Fed Tightening: Who Can Better Weather the Storm?
Global equities tend to rally ahead of Fed tightening, with the USA underperforming and Europe outperforming. High yield bonds tend to perform well through the cycle. Emerging market bonds tend to rally ahead, and weaken after.
With US economic data strong, we stick to our base case of a first US rate hike as early as June 2015. As we noted in our prior analysis, world equities have tended to rise in the advent of such a US tightening cycle, with the USA underperforming, the dollar rising. US Treasury bonds tend to weaken mostly after the first hike, rather than before. Increased equity volatility tends to follow the initial hike, and the US dollar tends to correct weaker, but a global equity uptrend tends to resume within 1–3 months thereafter.
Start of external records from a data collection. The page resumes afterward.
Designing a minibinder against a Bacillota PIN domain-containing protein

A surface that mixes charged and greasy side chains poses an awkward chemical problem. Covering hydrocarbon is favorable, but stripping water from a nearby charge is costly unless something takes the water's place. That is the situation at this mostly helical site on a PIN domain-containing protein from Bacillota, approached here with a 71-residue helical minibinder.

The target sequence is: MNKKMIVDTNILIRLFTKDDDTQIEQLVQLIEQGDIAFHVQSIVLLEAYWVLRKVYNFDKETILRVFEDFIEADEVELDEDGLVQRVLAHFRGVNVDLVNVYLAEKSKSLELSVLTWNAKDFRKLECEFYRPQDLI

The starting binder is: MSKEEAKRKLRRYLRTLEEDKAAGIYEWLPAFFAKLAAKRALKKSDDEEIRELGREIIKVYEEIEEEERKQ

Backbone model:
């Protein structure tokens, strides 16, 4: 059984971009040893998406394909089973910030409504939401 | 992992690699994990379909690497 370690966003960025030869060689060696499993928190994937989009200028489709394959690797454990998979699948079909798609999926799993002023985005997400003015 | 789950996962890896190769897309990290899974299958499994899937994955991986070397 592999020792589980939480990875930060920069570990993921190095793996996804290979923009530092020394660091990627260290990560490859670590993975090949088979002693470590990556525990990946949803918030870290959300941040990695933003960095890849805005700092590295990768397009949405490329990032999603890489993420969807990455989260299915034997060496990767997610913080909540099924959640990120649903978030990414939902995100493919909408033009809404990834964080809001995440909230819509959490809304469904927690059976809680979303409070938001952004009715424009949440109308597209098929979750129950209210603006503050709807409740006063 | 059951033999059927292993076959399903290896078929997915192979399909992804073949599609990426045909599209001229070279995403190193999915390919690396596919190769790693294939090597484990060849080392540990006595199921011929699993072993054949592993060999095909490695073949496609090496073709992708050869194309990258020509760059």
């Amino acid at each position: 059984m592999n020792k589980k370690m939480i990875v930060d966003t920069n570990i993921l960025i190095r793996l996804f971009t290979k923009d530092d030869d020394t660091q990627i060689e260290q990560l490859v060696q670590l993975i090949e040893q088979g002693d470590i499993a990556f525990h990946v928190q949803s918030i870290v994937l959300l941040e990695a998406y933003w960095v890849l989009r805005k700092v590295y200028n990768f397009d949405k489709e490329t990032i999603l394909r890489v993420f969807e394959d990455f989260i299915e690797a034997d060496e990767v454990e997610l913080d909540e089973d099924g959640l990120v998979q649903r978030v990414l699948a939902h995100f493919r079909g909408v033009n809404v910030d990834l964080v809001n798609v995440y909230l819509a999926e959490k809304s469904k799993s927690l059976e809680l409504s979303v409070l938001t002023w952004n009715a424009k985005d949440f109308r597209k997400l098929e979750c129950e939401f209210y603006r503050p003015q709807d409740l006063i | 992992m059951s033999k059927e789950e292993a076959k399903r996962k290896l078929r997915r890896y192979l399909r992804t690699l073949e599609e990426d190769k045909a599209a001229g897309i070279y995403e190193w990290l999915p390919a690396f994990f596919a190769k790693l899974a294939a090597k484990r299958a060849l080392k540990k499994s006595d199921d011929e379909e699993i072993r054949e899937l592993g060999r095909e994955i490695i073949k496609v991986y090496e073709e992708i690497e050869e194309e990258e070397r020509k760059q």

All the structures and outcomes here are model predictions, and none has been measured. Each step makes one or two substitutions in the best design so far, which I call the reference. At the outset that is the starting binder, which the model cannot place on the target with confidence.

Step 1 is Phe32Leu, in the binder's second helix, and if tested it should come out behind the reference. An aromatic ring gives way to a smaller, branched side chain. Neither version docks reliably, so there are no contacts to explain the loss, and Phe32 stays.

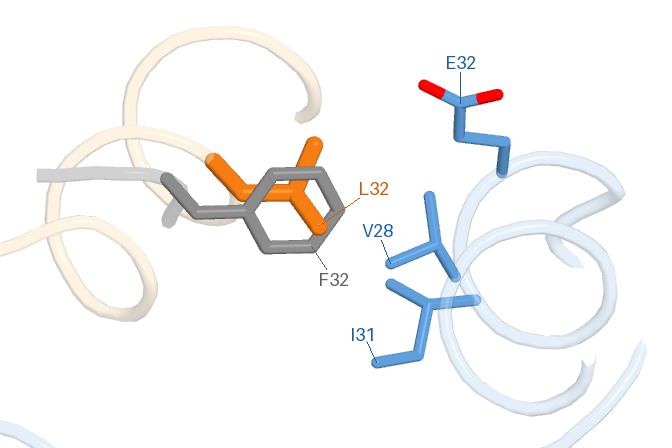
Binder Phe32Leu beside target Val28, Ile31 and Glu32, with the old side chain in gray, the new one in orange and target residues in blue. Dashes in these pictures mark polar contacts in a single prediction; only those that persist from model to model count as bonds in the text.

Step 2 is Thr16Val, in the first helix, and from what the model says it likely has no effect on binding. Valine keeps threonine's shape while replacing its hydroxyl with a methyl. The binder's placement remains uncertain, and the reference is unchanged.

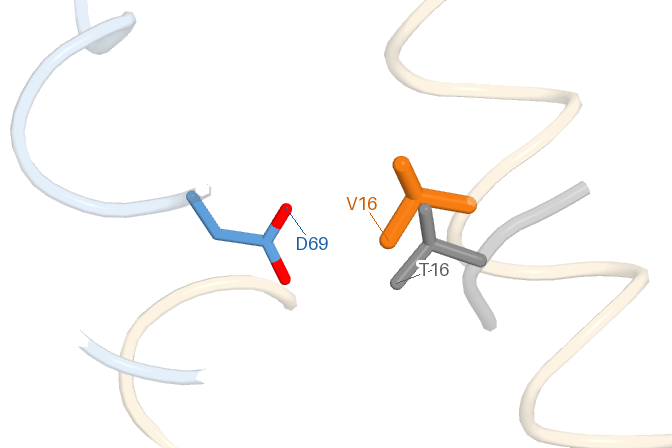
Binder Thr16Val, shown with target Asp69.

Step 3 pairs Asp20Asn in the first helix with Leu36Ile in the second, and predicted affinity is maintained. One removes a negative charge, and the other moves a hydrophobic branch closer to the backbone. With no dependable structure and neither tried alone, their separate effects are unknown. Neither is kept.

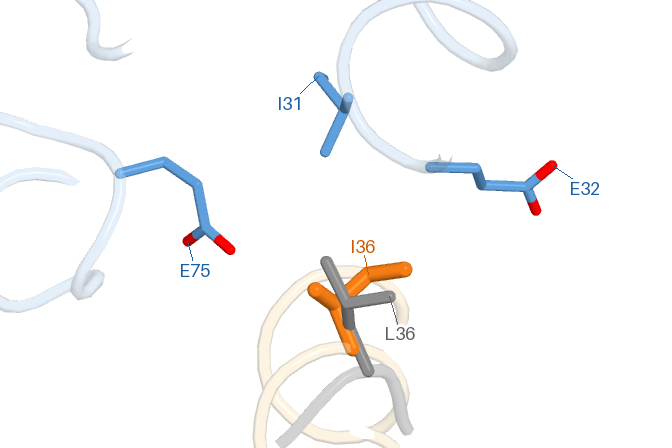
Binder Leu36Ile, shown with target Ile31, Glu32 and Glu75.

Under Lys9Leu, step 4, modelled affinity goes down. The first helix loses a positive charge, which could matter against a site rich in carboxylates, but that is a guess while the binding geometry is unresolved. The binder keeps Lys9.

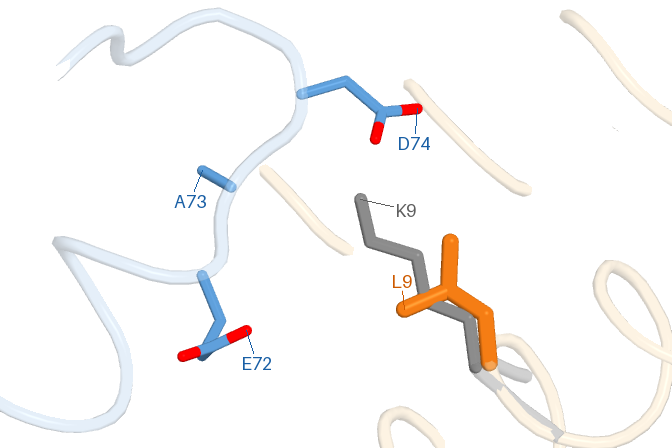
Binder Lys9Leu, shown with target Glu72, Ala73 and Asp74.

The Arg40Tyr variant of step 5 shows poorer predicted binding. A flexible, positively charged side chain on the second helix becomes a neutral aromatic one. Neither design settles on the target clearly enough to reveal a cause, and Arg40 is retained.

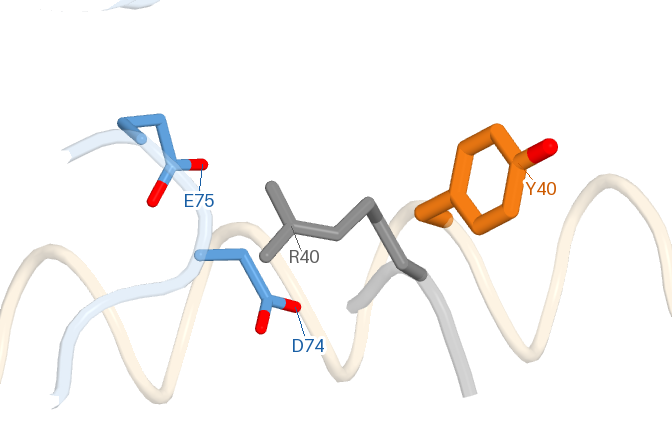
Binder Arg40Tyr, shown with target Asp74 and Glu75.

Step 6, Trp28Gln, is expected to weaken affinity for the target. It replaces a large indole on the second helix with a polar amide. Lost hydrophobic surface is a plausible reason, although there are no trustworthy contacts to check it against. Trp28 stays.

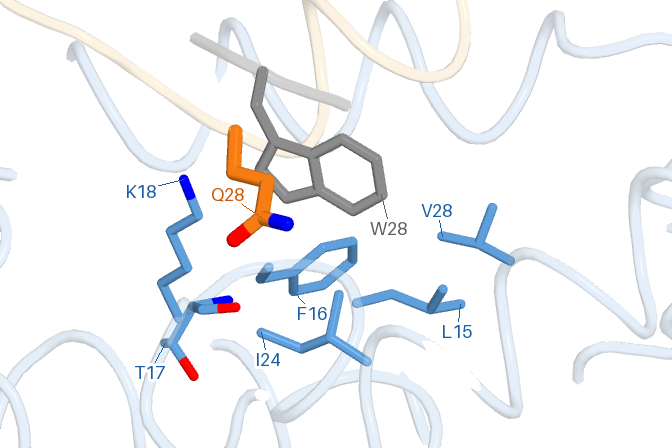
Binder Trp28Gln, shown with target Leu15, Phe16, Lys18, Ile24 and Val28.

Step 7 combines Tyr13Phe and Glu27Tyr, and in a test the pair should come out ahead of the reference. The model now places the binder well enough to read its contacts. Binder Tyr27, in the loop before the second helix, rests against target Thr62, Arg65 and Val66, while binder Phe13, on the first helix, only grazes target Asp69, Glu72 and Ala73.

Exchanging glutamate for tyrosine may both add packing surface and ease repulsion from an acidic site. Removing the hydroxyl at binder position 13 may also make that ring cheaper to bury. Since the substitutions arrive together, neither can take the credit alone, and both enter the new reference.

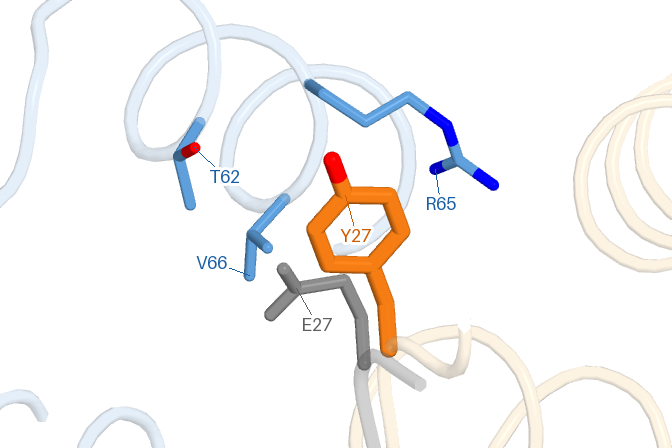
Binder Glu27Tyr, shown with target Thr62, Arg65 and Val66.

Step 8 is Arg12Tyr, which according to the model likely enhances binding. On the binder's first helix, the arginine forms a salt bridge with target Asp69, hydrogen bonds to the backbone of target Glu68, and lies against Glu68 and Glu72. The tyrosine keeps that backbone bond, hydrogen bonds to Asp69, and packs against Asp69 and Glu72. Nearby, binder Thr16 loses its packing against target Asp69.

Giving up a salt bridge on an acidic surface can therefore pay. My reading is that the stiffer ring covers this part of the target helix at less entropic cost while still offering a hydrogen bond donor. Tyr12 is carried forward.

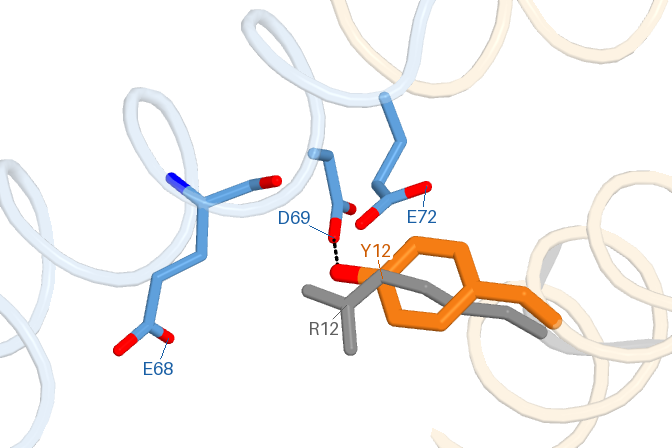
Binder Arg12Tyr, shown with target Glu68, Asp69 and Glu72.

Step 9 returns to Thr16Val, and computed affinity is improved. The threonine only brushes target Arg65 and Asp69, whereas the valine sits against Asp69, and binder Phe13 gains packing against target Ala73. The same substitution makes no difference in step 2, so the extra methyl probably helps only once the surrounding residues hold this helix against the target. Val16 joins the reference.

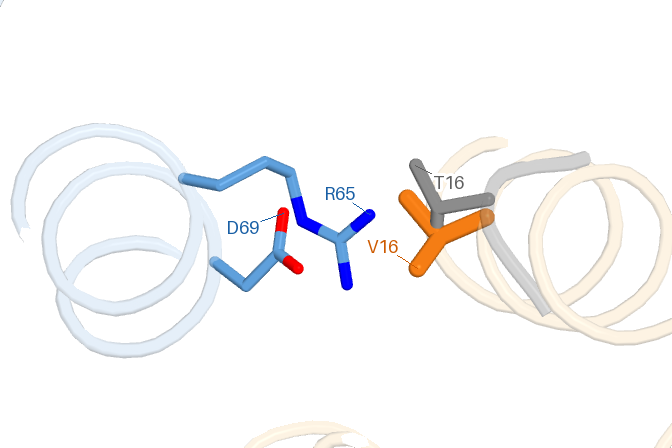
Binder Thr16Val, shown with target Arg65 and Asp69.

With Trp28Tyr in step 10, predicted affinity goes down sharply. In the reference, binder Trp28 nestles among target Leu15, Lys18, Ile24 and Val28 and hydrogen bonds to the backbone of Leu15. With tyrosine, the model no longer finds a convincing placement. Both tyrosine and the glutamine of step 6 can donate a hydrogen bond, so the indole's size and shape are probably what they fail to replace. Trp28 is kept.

Here we address the conundrum as to why the USA, with the strongest economic growth momentum, may be among the weaker equity markets in this phase. We also ask which markets may perform better.
Earnings Multiple in the USA Tends to Fall During Rate-Hike Cycles
In the chart, we show that US earnings have grown strongly when the business cycle matured and the US Federal Reserve (Fed) started to tighten. However, the impact on equity prices tends to be absorbed by multiple contraction (i.e. a decline in the price-to-earnings ratio), with earnings rising more than equity prices. After a multiple expansion in preceding years – in expectation of rising earnings – we tend to see the opposite occur at this mature stage of the cycle. This is not just a "sell on the news" effect: the value of each unit of future earnings must be discounted into current prices via a higher interest rate, which will also hold back stock prices. A stronger dollar also tends to curb the impact of growth on US earnings in this phase. In contrast, although markets outside the USA may see less growth momentum, they benefit from lower discount rates, weaker currencies and a less mature earnings cycle, and so can outp! erform.
Europe and UK Equities Better, Emerging Markets Mixed, and US High Yield Robust
If US equity underperforms at this time, with risk of marked temporary setbacks, which markets will do better? While there is not such a clear pattern among non-US equities, Europe, and the UK in particular, tend to hold up relatively better before and after the first interest rate hike by the Fed. Emerging market (EM) equities also tend to perform relatively well on average, but with wide variation. More broadly, US high yield bonds have shown a robust performance both before and after tightening. EM hard currency bonds have typically shown a positive performance before the first rate hike, but underperformed significantly in the months thereafter.